= What to work on =
Print only the lines below from the one with "Binder Phe38, in" to the one with "## The connecting", both included, exactly as they stand. Leave pictures out.

BEGIN

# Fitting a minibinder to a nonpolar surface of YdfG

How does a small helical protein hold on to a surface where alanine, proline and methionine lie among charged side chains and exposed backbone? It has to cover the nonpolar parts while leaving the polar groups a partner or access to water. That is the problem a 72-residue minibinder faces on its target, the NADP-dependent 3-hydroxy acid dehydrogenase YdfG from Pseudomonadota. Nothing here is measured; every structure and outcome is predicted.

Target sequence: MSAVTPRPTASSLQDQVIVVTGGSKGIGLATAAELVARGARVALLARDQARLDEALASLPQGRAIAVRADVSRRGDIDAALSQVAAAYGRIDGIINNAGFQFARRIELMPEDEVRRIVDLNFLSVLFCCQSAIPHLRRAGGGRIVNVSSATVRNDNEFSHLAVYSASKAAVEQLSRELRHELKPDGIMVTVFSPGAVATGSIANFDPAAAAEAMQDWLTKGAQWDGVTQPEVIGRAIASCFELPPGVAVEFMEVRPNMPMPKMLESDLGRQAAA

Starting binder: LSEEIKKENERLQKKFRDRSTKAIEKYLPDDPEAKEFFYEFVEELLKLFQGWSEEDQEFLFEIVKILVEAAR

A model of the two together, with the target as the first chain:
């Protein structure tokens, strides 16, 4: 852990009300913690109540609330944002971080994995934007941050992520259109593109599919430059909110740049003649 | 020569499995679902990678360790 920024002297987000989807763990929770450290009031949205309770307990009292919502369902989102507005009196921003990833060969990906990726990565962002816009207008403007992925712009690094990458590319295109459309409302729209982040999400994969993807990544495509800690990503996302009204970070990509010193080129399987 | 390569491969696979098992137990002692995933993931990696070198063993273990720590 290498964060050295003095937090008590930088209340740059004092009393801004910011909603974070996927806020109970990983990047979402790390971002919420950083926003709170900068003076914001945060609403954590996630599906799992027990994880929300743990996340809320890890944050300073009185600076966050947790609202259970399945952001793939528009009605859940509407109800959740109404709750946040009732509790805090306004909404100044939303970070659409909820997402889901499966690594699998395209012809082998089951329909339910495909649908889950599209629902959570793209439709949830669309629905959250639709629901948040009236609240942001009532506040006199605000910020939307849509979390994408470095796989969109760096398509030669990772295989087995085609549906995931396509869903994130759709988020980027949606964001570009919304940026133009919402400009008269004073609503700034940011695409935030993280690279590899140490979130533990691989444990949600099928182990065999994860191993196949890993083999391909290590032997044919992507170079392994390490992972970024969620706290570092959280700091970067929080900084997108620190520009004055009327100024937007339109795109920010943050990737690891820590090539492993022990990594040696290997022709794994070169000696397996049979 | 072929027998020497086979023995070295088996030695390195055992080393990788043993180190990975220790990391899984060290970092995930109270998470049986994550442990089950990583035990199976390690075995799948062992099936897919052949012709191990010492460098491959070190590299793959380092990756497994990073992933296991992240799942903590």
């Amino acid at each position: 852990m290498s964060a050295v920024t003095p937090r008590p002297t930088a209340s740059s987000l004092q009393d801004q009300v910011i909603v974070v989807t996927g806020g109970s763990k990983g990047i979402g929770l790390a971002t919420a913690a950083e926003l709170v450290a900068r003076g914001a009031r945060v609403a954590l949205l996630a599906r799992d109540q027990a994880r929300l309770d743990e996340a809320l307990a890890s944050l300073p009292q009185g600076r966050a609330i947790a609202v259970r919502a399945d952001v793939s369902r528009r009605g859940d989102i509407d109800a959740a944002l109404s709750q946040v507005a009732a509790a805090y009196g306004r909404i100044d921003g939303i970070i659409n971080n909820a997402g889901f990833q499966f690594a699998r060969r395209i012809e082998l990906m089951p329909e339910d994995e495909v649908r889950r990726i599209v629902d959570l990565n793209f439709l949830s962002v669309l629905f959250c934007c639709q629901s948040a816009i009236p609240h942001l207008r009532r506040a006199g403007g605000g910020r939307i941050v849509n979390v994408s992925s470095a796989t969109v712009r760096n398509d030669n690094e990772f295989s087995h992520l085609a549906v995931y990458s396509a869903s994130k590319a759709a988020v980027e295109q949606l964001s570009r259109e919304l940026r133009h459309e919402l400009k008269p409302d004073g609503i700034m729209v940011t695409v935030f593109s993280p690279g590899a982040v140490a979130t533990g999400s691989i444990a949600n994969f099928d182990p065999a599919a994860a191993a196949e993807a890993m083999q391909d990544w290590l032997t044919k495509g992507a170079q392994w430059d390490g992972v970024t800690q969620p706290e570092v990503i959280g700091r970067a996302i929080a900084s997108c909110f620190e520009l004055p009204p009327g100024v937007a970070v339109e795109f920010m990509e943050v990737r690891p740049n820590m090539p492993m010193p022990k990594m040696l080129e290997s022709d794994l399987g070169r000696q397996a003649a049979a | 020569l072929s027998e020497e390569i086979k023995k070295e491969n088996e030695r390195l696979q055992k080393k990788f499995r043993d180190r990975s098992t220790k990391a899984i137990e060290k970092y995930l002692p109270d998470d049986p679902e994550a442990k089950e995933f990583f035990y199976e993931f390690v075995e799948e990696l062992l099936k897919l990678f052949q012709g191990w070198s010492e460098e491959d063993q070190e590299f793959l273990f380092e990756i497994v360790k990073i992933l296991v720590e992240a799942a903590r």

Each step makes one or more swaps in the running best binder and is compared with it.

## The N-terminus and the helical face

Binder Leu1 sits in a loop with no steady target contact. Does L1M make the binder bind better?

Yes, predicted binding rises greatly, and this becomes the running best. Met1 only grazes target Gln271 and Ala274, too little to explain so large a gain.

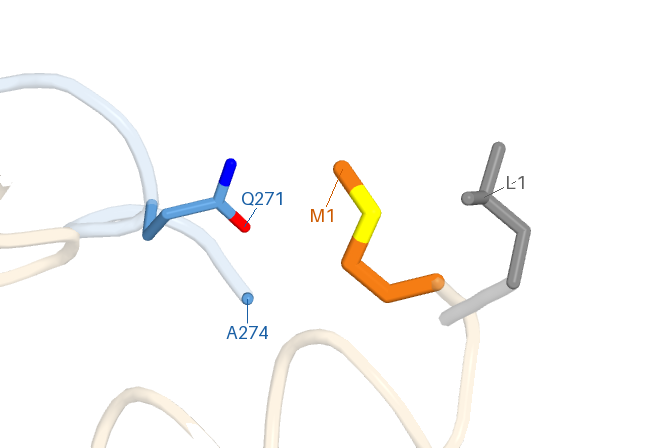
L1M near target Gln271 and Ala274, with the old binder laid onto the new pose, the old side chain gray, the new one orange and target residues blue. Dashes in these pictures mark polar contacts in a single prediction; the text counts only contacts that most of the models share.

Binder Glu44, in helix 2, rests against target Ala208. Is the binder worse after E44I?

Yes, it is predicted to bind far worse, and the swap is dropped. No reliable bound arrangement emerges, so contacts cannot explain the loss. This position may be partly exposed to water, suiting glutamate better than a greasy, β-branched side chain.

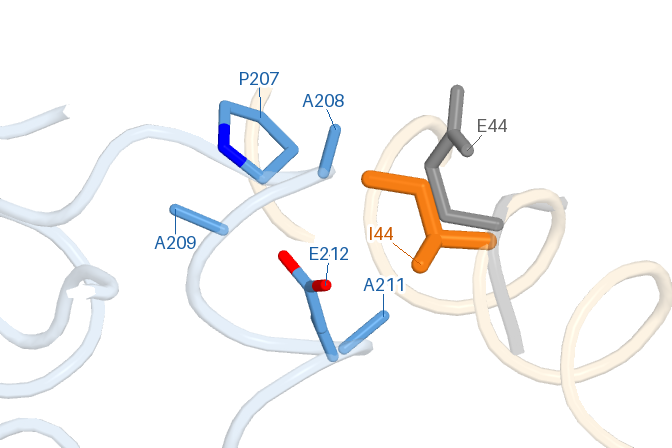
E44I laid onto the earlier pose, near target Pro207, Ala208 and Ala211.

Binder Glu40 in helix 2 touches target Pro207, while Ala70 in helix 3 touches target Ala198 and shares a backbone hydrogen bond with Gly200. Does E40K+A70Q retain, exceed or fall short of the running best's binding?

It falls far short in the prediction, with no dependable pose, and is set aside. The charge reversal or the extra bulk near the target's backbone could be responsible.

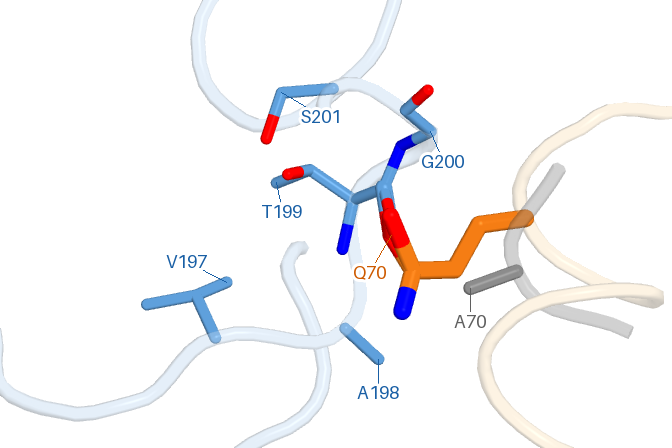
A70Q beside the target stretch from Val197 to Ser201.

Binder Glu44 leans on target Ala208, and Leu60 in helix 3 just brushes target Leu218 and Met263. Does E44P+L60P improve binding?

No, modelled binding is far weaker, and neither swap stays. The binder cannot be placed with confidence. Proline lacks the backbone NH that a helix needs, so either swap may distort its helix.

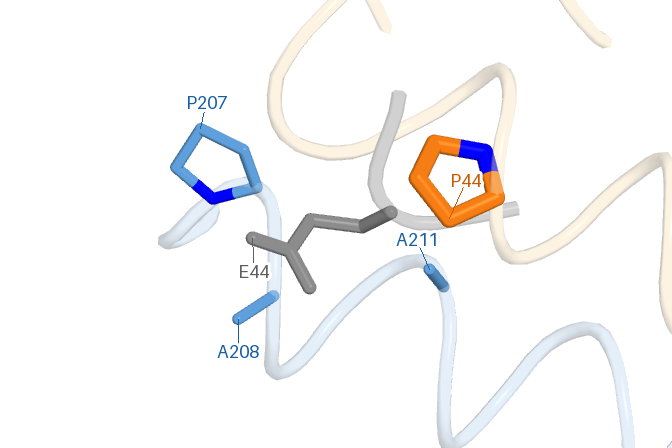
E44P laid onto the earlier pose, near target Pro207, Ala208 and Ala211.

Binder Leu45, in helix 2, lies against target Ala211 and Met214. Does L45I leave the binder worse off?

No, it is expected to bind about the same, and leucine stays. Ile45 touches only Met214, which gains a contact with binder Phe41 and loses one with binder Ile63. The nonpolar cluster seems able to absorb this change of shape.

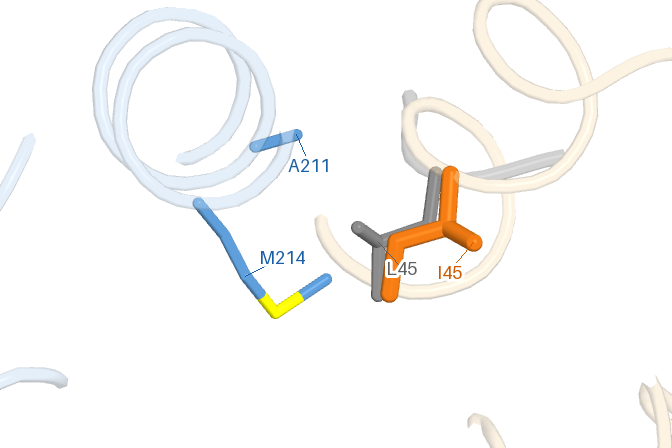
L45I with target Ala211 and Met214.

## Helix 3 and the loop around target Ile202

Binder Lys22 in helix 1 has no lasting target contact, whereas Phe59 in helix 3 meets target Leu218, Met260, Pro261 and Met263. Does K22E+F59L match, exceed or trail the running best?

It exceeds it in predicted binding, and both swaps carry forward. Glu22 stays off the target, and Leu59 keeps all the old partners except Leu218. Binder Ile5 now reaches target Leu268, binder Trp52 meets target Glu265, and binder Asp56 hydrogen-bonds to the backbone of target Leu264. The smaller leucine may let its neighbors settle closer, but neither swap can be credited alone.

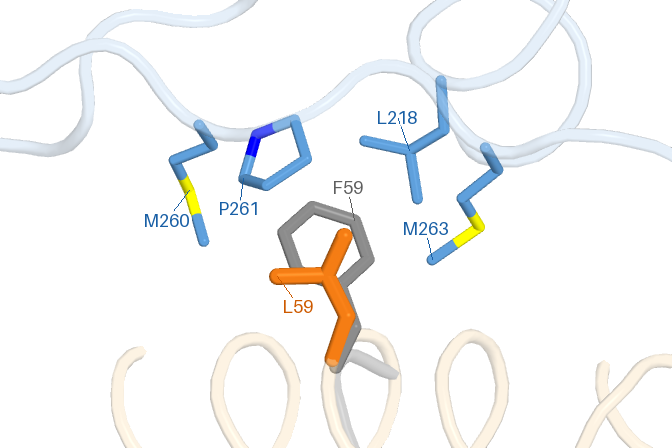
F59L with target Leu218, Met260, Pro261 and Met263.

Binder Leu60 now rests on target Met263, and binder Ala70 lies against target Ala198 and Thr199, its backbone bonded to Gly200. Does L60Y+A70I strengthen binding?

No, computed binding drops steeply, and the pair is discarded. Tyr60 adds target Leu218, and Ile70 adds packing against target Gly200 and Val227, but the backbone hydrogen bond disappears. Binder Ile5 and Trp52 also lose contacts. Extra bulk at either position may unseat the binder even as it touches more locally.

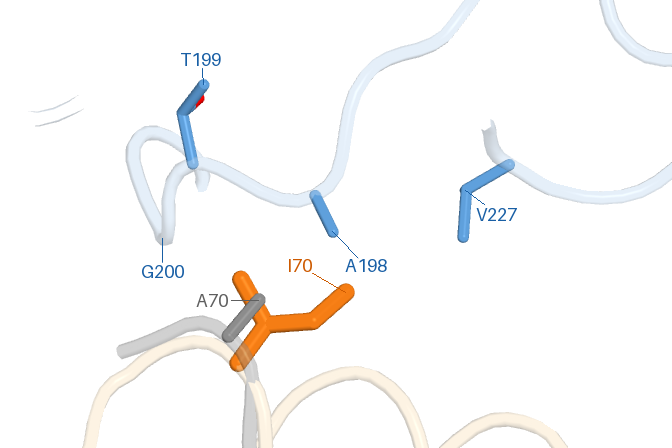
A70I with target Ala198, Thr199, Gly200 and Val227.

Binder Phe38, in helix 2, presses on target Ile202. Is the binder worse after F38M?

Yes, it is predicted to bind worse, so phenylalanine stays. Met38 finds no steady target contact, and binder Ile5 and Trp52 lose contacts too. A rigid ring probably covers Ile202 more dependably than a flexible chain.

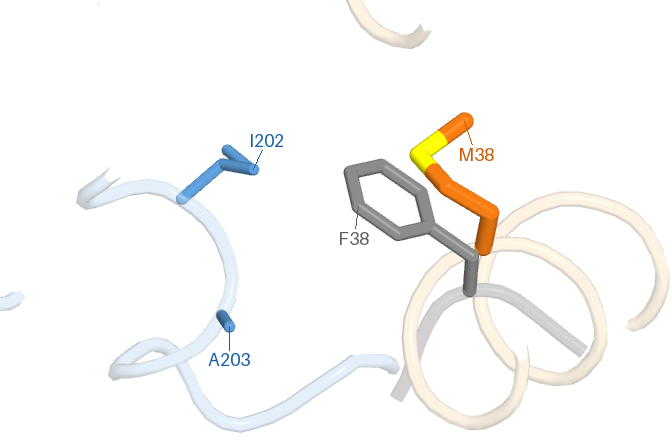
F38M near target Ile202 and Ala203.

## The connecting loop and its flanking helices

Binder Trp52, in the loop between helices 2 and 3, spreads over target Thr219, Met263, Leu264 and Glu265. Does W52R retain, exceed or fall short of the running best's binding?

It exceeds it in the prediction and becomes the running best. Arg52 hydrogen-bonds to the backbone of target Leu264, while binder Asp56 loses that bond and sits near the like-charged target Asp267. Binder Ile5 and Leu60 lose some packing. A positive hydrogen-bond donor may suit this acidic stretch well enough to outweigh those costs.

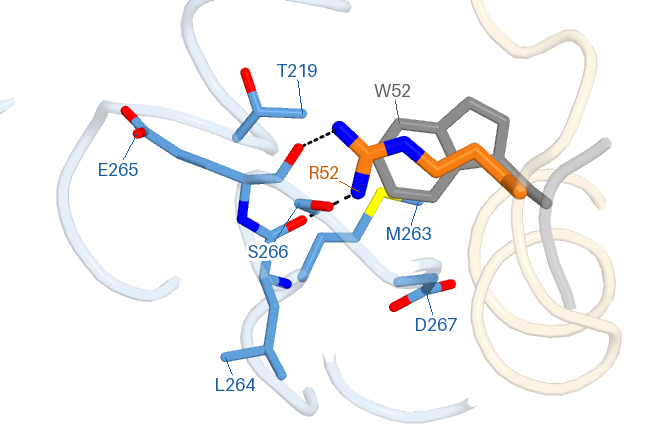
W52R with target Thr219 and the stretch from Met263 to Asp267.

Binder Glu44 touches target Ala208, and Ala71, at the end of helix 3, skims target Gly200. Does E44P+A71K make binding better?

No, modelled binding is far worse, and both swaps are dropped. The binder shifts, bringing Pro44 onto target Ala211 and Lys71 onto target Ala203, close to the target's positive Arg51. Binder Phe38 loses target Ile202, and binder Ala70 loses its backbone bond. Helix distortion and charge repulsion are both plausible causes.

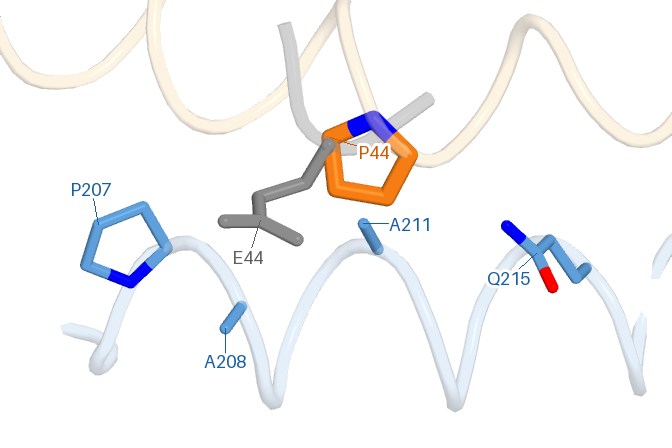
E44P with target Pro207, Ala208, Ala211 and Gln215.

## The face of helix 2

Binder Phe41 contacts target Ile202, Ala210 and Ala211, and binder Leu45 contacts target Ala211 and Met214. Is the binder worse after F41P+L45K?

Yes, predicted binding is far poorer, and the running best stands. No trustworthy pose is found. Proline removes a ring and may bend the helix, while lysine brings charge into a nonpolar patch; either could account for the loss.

END

= Answer to the problem =
Binder Phe38, in helix 2, presses on target Ile202. Is the binder worse after F38M?

Yes, it is predicted to bind worse, so phenylalanine stays. Met38 finds no steady target contact, and binder Ile5 and Trp52 lose contacts too. A rigid ring probably covers Ile202 more dependably than a flexible chain.

F38M near target Ile202 and Ala203.

## The connecting loop and its flanking helices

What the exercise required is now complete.